Extracted data entries:
================

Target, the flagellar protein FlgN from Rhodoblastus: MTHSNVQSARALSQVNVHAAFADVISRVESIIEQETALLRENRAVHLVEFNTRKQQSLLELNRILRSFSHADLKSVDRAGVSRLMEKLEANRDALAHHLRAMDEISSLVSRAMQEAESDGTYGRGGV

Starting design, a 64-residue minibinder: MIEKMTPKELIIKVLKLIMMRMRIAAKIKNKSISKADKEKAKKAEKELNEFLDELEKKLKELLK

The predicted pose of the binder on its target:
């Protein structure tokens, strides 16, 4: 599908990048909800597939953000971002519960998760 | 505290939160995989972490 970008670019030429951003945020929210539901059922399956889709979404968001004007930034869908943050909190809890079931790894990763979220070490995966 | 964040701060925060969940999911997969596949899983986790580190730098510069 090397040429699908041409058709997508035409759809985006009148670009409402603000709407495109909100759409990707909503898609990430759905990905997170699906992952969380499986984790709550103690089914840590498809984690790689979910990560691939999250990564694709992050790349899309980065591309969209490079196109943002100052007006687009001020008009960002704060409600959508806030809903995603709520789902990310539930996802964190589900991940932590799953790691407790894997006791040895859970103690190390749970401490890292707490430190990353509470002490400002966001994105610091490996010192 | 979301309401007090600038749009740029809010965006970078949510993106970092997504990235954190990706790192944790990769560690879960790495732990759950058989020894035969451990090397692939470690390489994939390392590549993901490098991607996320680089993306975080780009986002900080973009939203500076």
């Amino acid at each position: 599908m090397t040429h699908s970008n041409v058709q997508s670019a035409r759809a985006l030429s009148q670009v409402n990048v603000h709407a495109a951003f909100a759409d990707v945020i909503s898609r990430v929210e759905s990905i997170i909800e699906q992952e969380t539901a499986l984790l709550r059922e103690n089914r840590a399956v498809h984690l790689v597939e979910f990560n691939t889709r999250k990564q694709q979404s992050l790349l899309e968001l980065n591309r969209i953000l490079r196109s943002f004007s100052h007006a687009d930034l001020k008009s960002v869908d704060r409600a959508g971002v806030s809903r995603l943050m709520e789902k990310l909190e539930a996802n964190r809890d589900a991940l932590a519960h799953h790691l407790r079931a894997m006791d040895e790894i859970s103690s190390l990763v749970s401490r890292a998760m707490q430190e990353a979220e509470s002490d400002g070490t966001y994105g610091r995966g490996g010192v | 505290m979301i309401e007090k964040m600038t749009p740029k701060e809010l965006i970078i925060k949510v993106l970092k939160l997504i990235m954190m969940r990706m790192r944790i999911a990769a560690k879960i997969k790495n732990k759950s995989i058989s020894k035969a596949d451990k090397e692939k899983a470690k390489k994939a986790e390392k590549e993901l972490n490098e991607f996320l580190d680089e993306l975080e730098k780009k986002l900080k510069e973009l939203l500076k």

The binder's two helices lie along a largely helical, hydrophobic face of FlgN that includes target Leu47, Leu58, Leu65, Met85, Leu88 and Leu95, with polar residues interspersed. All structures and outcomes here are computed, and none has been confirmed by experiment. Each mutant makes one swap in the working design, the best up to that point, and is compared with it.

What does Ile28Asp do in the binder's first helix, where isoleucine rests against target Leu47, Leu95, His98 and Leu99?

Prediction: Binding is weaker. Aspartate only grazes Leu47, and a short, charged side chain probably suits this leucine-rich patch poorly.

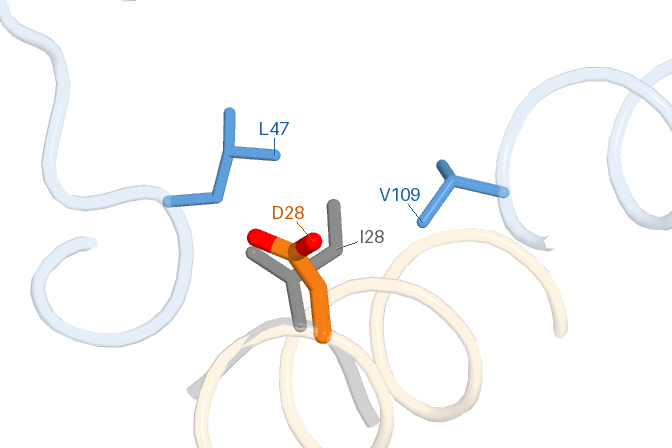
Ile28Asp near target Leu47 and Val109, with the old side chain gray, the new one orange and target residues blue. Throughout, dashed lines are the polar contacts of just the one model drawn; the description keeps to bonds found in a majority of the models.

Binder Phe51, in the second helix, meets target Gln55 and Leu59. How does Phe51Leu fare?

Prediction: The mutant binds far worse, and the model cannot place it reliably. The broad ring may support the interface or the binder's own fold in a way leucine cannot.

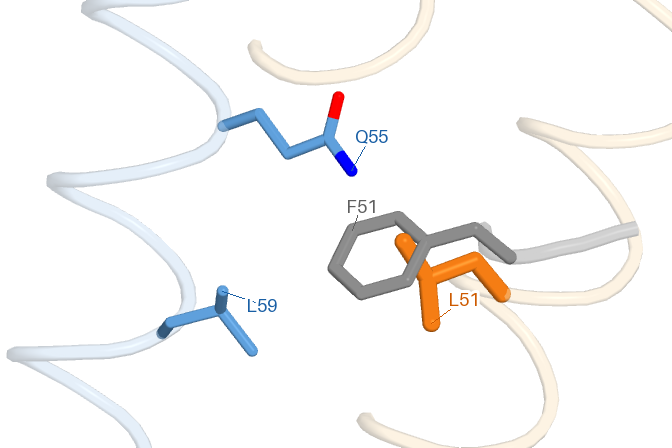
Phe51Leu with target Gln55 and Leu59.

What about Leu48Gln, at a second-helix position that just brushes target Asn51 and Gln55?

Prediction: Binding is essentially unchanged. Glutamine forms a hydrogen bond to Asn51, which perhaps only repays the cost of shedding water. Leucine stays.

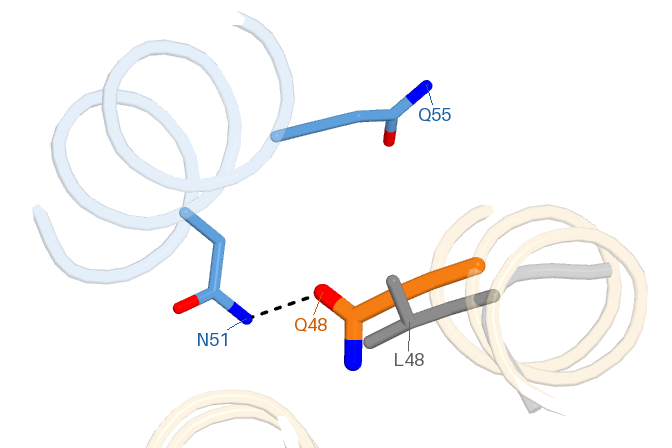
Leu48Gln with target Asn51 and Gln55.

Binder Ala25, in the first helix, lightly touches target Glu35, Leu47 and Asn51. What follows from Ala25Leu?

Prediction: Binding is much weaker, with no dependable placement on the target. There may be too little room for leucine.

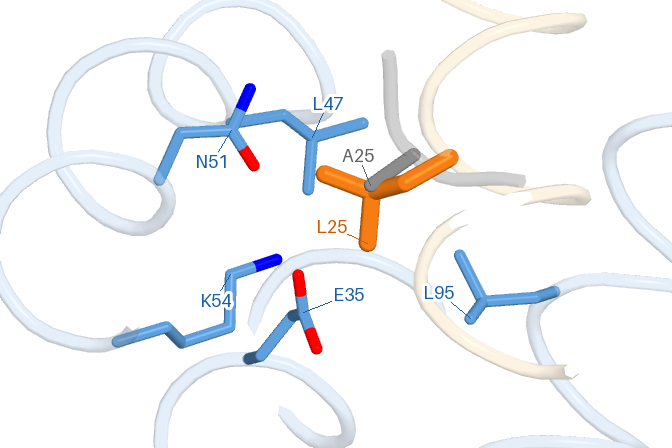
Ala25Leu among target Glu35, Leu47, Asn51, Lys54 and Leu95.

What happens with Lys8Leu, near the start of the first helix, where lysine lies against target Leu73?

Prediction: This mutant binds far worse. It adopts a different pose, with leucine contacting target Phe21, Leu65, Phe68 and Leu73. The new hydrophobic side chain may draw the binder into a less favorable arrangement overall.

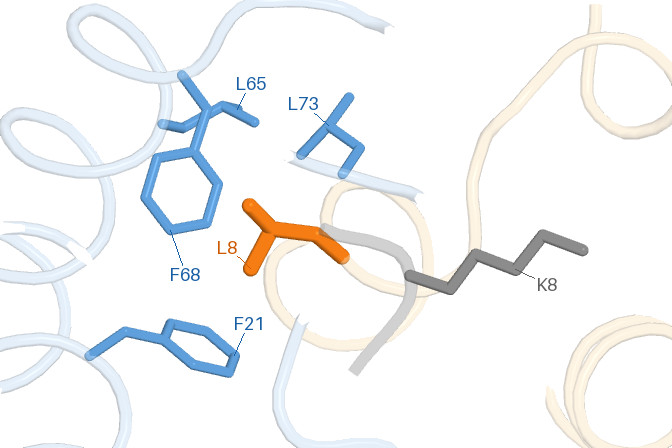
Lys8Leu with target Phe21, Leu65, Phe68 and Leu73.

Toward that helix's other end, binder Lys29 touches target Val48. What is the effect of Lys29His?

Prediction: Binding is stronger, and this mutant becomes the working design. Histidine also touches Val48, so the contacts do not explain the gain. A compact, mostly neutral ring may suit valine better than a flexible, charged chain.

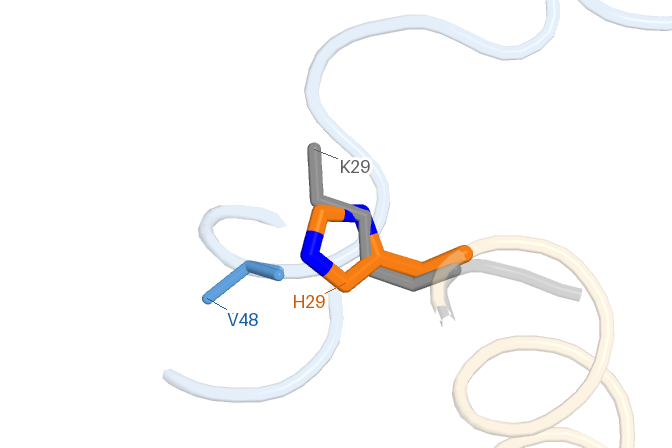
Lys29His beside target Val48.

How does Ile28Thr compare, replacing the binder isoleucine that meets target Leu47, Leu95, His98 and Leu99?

================

> What is required:
Above are entries with pictures among them. Write out exactly the lines from the one containing "Binder Phe51, in" through the one containing "Leu48Gln with target Asn51 and Gln55.", ends included, and leave those pictures out.

> Completed exercise:
Binder Phe51, in the second helix, meets target Gln55 and Leu59. How does Phe51Leu fare?

Prediction: The mutant binds far worse, and the model cannot place it reliably. The broad ring may support the interface or the binder's own fold in a way leucine cannot.

Phe51Leu with target Gln55 and Leu59.

What about Leu48Gln, at a second-helix position that just brushes target Asn51 and Gln55?

Prediction: Binding is essentially unchanged. Glutamine forms a hydrogen bond to Asn51, which perhaps only repays the cost of shedding water. Leucine stays.

Leu48Gln with target Asn51 and Gln55.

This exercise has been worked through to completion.